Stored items
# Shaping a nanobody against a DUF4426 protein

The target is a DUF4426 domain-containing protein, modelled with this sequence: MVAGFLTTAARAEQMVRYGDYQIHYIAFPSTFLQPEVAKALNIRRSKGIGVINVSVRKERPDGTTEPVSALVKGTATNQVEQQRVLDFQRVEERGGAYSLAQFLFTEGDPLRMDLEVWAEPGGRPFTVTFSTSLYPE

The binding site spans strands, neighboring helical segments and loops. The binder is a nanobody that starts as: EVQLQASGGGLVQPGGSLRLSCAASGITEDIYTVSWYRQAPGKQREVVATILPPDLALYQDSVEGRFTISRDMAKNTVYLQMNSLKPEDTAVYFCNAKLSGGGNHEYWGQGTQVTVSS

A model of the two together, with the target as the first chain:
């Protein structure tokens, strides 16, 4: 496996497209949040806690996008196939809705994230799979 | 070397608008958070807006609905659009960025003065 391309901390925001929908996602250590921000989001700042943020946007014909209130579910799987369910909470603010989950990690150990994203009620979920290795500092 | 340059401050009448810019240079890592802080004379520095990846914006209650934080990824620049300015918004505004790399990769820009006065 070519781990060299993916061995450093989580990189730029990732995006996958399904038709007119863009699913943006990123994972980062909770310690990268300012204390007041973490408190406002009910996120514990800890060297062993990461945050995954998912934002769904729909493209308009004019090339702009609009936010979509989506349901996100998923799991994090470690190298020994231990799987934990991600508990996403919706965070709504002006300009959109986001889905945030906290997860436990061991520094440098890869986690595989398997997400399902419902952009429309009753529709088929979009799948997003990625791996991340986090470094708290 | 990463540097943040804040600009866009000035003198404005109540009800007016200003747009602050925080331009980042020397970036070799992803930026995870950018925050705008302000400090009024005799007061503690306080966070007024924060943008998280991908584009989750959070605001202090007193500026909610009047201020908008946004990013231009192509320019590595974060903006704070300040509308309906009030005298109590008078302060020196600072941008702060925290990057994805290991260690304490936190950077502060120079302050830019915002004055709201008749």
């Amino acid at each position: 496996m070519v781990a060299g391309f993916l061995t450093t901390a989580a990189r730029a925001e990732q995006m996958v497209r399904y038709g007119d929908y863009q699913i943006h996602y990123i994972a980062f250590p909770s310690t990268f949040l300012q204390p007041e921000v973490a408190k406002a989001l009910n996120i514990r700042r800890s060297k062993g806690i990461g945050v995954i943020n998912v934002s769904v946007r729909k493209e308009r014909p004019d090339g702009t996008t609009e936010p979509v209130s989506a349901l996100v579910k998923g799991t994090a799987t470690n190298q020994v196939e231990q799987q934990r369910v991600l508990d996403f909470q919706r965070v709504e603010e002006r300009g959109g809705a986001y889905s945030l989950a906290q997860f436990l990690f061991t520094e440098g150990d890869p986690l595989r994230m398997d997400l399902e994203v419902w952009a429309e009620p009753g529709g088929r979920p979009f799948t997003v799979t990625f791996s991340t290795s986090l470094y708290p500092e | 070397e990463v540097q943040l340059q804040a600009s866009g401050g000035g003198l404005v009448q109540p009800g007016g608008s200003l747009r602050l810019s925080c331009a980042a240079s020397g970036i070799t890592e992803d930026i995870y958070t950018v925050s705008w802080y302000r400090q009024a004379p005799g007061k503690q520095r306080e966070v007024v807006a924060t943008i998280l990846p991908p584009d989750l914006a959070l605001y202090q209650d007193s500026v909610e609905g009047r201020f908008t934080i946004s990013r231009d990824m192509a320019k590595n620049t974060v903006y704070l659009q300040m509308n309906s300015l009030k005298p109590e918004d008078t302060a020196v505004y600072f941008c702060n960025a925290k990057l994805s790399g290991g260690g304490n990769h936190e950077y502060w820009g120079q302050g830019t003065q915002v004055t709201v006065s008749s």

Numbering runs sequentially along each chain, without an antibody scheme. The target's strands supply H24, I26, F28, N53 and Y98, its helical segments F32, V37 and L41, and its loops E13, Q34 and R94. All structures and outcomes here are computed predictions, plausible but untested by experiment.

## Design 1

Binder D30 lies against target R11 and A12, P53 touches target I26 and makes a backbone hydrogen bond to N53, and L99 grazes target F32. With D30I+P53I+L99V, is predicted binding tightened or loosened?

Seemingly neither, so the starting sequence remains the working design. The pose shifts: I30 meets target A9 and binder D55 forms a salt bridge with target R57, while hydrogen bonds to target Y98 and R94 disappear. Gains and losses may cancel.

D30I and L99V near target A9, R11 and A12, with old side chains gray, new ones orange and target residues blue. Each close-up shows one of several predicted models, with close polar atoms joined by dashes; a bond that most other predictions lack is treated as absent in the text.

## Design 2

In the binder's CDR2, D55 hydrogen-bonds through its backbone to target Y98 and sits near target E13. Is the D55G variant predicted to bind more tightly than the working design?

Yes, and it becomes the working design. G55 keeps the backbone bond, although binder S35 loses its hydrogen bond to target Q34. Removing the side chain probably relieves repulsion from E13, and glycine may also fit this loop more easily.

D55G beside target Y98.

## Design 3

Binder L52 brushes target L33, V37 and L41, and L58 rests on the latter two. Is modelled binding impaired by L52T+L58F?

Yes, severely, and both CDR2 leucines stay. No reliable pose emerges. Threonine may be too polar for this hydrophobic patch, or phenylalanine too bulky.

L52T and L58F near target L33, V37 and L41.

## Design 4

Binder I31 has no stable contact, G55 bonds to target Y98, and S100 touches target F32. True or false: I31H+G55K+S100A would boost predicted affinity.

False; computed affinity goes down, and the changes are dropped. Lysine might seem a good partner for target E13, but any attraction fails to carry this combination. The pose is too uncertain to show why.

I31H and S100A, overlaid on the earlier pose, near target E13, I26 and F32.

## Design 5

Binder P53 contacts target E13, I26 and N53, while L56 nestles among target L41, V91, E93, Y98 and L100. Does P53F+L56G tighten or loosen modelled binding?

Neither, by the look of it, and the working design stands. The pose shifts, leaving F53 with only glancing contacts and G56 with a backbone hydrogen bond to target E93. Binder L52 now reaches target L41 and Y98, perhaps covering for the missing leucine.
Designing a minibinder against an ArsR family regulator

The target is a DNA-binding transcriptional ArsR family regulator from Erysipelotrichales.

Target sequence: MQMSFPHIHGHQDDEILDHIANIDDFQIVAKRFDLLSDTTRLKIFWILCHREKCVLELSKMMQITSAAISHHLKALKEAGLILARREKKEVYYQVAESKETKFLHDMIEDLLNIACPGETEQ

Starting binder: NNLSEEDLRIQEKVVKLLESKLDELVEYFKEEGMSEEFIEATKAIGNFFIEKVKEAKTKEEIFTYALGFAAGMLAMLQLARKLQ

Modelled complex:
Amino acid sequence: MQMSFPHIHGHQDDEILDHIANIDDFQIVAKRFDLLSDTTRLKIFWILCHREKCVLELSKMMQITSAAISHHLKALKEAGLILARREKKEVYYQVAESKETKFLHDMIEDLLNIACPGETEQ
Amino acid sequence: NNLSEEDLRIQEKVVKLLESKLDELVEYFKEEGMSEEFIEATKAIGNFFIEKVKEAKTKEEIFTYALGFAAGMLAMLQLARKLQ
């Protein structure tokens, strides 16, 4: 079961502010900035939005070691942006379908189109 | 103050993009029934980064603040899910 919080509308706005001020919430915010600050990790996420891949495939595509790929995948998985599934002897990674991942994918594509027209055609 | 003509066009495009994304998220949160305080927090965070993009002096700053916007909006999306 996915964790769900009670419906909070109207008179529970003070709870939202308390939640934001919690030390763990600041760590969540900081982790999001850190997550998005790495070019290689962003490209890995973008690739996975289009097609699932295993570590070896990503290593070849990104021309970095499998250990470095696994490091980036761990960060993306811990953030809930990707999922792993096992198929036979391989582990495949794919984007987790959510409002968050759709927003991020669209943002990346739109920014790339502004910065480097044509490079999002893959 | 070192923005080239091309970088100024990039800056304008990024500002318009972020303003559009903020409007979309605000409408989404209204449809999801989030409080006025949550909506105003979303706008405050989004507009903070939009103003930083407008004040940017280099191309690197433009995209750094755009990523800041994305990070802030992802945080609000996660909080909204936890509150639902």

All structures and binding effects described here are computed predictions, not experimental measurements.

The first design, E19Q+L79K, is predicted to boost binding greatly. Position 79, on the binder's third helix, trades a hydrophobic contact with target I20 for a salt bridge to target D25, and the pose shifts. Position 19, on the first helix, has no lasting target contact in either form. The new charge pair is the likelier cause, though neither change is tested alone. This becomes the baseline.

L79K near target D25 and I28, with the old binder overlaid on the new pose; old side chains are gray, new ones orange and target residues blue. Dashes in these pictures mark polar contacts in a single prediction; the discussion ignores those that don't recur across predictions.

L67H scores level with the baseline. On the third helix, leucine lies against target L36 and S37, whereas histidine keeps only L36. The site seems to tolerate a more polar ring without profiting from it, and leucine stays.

EXERCISE DIRECTIONS: Determine how many lines above contain "orange" and respond with that number only.

ANSWER BOX: 2